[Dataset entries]
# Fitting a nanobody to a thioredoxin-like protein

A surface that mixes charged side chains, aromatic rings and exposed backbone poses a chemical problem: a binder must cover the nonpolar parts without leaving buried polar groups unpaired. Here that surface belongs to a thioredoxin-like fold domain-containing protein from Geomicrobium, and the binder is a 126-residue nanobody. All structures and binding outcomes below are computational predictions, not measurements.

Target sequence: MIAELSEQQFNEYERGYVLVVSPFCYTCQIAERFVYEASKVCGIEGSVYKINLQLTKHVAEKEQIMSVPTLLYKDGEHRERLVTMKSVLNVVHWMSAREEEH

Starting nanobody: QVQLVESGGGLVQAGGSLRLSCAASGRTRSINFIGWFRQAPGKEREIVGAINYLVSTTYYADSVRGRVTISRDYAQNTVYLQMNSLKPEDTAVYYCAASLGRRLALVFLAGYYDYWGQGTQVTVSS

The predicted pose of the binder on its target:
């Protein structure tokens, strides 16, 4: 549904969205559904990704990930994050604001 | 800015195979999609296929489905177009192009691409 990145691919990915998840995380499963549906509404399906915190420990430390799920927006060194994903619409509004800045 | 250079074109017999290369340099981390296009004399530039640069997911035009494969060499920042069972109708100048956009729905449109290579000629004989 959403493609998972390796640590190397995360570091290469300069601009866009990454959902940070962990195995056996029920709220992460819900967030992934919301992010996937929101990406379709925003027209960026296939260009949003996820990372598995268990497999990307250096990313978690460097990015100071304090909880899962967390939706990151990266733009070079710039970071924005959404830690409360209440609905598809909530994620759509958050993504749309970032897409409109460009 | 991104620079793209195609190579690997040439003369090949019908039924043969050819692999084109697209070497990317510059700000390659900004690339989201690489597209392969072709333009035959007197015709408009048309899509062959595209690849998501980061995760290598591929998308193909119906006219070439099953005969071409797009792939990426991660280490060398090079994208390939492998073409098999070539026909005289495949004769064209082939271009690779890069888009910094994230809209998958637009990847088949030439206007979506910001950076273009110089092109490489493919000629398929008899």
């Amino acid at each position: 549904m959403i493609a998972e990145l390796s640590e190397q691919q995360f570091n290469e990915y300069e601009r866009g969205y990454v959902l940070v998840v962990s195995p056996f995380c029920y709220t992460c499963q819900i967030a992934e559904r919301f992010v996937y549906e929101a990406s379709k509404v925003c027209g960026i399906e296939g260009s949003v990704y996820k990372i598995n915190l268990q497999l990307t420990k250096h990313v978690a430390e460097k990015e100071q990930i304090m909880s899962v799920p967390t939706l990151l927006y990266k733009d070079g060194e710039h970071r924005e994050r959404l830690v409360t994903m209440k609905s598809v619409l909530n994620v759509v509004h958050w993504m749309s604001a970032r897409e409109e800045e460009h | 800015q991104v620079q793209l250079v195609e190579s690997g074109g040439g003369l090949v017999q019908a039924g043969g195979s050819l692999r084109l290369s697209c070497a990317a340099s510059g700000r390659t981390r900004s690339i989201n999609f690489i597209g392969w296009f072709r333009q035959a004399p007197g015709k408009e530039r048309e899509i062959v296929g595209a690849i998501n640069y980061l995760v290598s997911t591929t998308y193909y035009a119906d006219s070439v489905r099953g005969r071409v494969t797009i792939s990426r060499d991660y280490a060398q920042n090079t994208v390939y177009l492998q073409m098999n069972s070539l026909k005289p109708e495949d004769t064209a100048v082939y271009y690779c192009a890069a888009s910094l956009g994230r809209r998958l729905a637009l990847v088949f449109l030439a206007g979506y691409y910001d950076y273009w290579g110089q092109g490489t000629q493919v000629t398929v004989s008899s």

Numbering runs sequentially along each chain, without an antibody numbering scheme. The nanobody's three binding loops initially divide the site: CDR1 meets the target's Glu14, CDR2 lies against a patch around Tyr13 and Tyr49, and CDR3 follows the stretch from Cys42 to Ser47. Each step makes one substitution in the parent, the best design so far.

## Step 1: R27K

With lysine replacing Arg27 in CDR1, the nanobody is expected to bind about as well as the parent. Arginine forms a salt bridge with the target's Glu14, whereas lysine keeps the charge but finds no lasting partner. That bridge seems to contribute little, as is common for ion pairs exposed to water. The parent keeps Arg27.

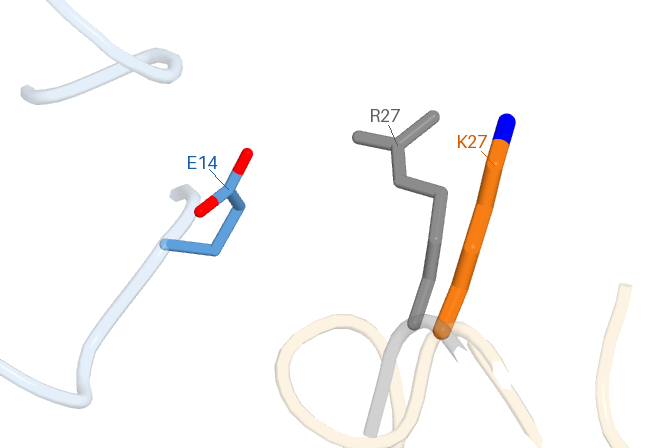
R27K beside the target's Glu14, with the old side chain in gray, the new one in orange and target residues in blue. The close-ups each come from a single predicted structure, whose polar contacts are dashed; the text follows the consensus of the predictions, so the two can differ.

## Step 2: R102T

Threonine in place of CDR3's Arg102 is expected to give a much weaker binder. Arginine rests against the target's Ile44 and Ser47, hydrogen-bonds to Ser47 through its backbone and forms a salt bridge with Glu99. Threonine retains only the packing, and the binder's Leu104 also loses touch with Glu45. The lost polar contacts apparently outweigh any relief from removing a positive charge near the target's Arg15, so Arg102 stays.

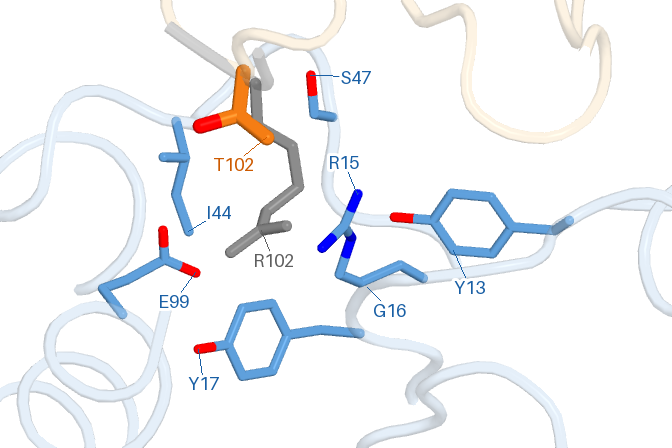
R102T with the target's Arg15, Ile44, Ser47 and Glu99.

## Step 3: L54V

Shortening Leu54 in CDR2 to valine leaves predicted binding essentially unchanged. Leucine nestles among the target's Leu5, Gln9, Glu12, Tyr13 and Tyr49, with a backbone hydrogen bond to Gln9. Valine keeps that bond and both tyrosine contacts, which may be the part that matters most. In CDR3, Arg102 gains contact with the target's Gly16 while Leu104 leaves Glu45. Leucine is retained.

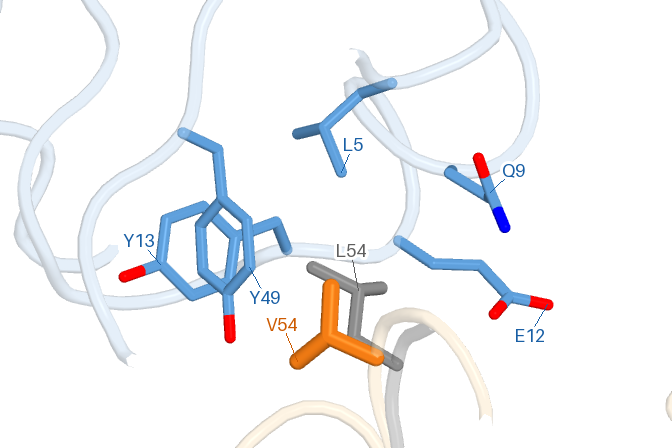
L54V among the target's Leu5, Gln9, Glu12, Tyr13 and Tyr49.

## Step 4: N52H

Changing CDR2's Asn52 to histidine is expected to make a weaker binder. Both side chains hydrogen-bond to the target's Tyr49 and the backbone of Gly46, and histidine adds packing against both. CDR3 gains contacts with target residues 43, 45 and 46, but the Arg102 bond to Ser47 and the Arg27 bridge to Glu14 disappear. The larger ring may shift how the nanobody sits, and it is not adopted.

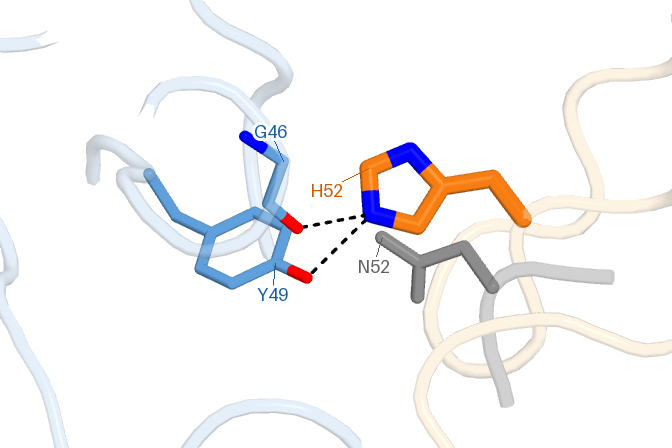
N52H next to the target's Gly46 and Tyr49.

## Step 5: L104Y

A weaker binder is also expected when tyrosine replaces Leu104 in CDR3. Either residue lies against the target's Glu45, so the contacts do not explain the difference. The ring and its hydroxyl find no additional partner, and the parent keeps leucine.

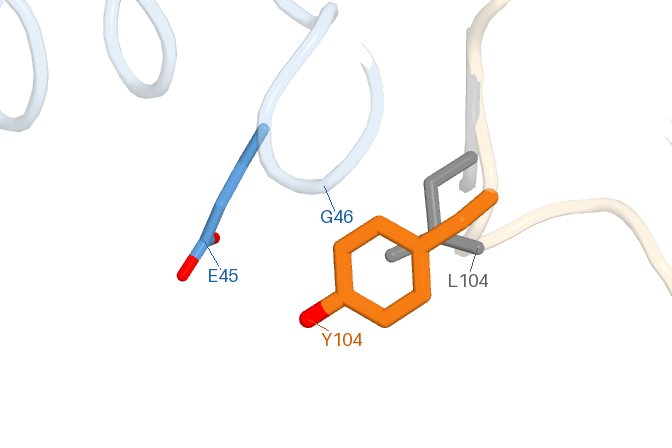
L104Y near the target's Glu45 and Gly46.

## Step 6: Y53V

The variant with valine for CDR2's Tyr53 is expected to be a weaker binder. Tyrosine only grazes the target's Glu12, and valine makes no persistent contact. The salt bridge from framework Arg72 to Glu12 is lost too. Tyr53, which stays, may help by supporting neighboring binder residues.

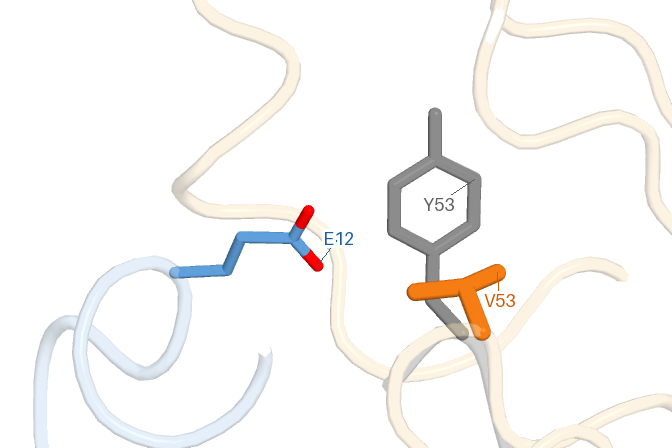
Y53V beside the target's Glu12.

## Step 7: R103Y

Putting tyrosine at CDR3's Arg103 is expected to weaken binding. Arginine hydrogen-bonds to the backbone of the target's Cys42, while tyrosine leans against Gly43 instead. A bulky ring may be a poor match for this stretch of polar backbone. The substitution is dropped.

WHAT YOU WILL DO =>
A precise repetition of every entry, free of pictures, is the expected answer.

RESPONSE =>
# Fitting a nanobody to a thioredoxin-like protein

A surface that mixes charged side chains, aromatic rings and exposed backbone poses a chemical problem: a binder must cover the nonpolar parts without leaving buried polar groups unpaired. Here that surface belongs to a thioredoxin-like fold domain-containing protein from Geomicrobium, and the binder is a 126-residue nanobody. All structures and binding outcomes below are computational predictions, not measurements.

Target sequence: MIAELSEQQFNEYERGYVLVVSPFCYTCQIAERFVYEASKVCGIEGSVYKINLQLTKHVAEKEQIMSVPTLLYKDGEHRERLVTMKSVLNVVHWMSAREEEH

Starting nanobody: QVQLVESGGGLVQAGGSLRLSCAASGRTRSINFIGWFRQAPGKEREIVGAINYLVSTTYYADSVRGRVTISRDYAQNTVYLQMNSLKPEDTAVYYCAASLGRRLALVFLAGYYDYWGQGTQVTVSS

The predicted pose of the binder on its target:
């Protein structure tokens, strides 16, 4: 549904969205559904990704990930994050604001 | 800015195979999609296929489905177009192009691409 990145691919990915998840995380499963549906509404399906915190420990430390799920927006060194994903619409509004800045 | 250079074109017999290369340099981390296009004399530039640069997911035009494969060499920042069972109708100048956009729905449109290579000629004989 959403493609998972390796640590190397995360570091290469300069601009866009990454959902940070962990195995056996029920709220992460819900967030992934919301992010996937929101990406379709925003027209960026296939260009949003996820990372598995268990497999990307250096990313978690460097990015100071304090909880899962967390939706990151990266733009070079710039970071924005959404830690409360209440609905598809909530994620759509958050993504749309970032897409409109460009 | 991104620079793209195609190579690997040439003369090949019908039924043969050819692999084109697209070497990317510059700000390659900004690339989201690489597209392969072709333009035959007197015709408009048309899509062959595209690849998501980061995760290598591929998308193909119906006219070439099953005969071409797009792939990426991660280490060398090079994208390939492998073409098999070539026909005289495949004769064209082939271009690779890069888009910094994230809209998958637009990847088949030439206007979506910001950076273009110089092109490489493919000629398929008899």
């Amino acid at each position: 549904m959403i493609a998972e990145l390796s640590e190397q691919q995360f570091n290469e990915y300069e601009r866009g969205y990454v959902l940070v998840v962990s195995p056996f995380c029920y709220t992460c499963q819900i967030a992934e559904r919301f992010v996937y549906e929101a990406s379709k509404v925003c027209g960026i399906e296939g260009s949003v990704y996820k990372i598995n915190l268990q497999l990307t420990k250096h990313v978690a430390e460097k990015e100071q990930i304090m909880s899962v799920p967390t939706l990151l927006y990266k733009d070079g060194e710039h970071r924005e994050r959404l830690v409360t994903m209440k609905s598809v619409l909530n994620v759509v509004h958050w993504m749309s604001a970032r897409e409109e800045e460009h | 800015q991104v620079q793209l250079v195609e190579s690997g074109g040439g003369l090949v017999q019908a039924g043969g195979s050819l692999r084109l290369s697209c070497a990317a340099s510059g700000r390659t981390r900004s690339i989201n999609f690489i597209g392969w296009f072709r333009q035959a004399p007197g015709k408009e530039r048309e899509i062959v296929g595209a690849i998501n640069y980061l995760v290598s997911t591929t998308y193909y035009a119906d006219s070439v489905r099953g005969r071409v494969t797009i792939s990426r060499d991660y280490a060398q920042n090079t994208v390939y177009l492998q073409m098999n069972s070539l026909k005289p109708e495949d004769t064209a100048v082939y271009y690779c192009a890069a888009s910094l956009g994230r809209r998958l729905a637009l990847v088949f449109l030439a206007g979506y691409y910001d950076y273009w290579g110089q092109g490489t000629q493919v000629t398929v004989s008899s």

Numbering runs sequentially along each chain, without an antibody numbering scheme. The nanobody's three binding loops initially divide the site: CDR1 meets the target's Glu14, CDR2 lies against a patch around Tyr13 and Tyr49, and CDR3 follows the stretch from Cys42 to Ser47. Each step makes one substitution in the parent, the best design so far.

## Step 1: R27K

With lysine replacing Arg27 in CDR1, the nanobody is expected to bind about as well as the parent. Arginine forms a salt bridge with the target's Glu14, whereas lysine keeps the charge but finds no lasting partner. That bridge seems to contribute little, as is common for ion pairs exposed to water. The parent keeps Arg27.

R27K beside the target's Glu14, with the old side chain in gray, the new one in orange and target residues in blue. The close-ups each come from a single predicted structure, whose polar contacts are dashed; the text follows the consensus of the predictions, so the two can differ.

## Step 2: R102T

Threonine in place of CDR3's Arg102 is expected to give a much weaker binder. Arginine rests against the target's Ile44 and Ser47, hydrogen-bonds to Ser47 through its backbone and forms a salt bridge with Glu99. Threonine retains only the packing, and the binder's Leu104 also loses touch with Glu45. The lost polar contacts apparently outweigh any relief from removing a positive charge near the target's Arg15, so Arg102 stays.

R102T with the target's Arg15, Ile44, Ser47 and Glu99.

## Step 3: L54V

Shortening Leu54 in CDR2 to valine leaves predicted binding essentially unchanged. Leucine nestles among the target's Leu5, Gln9, Glu12, Tyr13 and Tyr49, with a backbone hydrogen bond to Gln9. Valine keeps that bond and both tyrosine contacts, which may be the part that matters most. In CDR3, Arg102 gains contact with the target's Gly16 while Leu104 leaves Glu45. Leucine is retained.

L54V among the target's Leu5, Gln9, Glu12, Tyr13 and Tyr49.

## Step 4: N52H

Changing CDR2's Asn52 to histidine is expected to make a weaker binder. Both side chains hydrogen-bond to the target's Tyr49 and the backbone of Gly46, and histidine adds packing against both. CDR3 gains contacts with target residues 43, 45 and 46, but the Arg102 bond to Ser47 and the Arg27 bridge to Glu14 disappear. The larger ring may shift how the nanobody sits, and it is not adopted.

N52H next to the target's Gly46 and Tyr49.

## Step 5: L104Y

A weaker binder is also expected when tyrosine replaces Leu104 in CDR3. Either residue lies against the target's Glu45, so the contacts do not explain the difference. The ring and its hydroxyl find no additional partner, and the parent keeps leucine.

L104Y near the target's Glu45 and Gly46.

## Step 6: Y53V

The variant with valine for CDR2's Tyr53 is expected to be a weaker binder. Tyrosine only grazes the target's Glu12, and valine makes no persistent contact. The salt bridge from framework Arg72 to Glu12 is lost too. Tyr53, which stays, may help by supporting neighboring binder residues.

Y53V beside the target's Glu12.

## Step 7: R103Y

Putting tyrosine at CDR3's Arg103 is expected to weaken binding. Arginine hydrogen-bonds to the backbone of the target's Cys42, while tyrosine leans against Gly43 instead. A bulky ring may be a poor match for this stretch of polar backbone. The substitution is dropped.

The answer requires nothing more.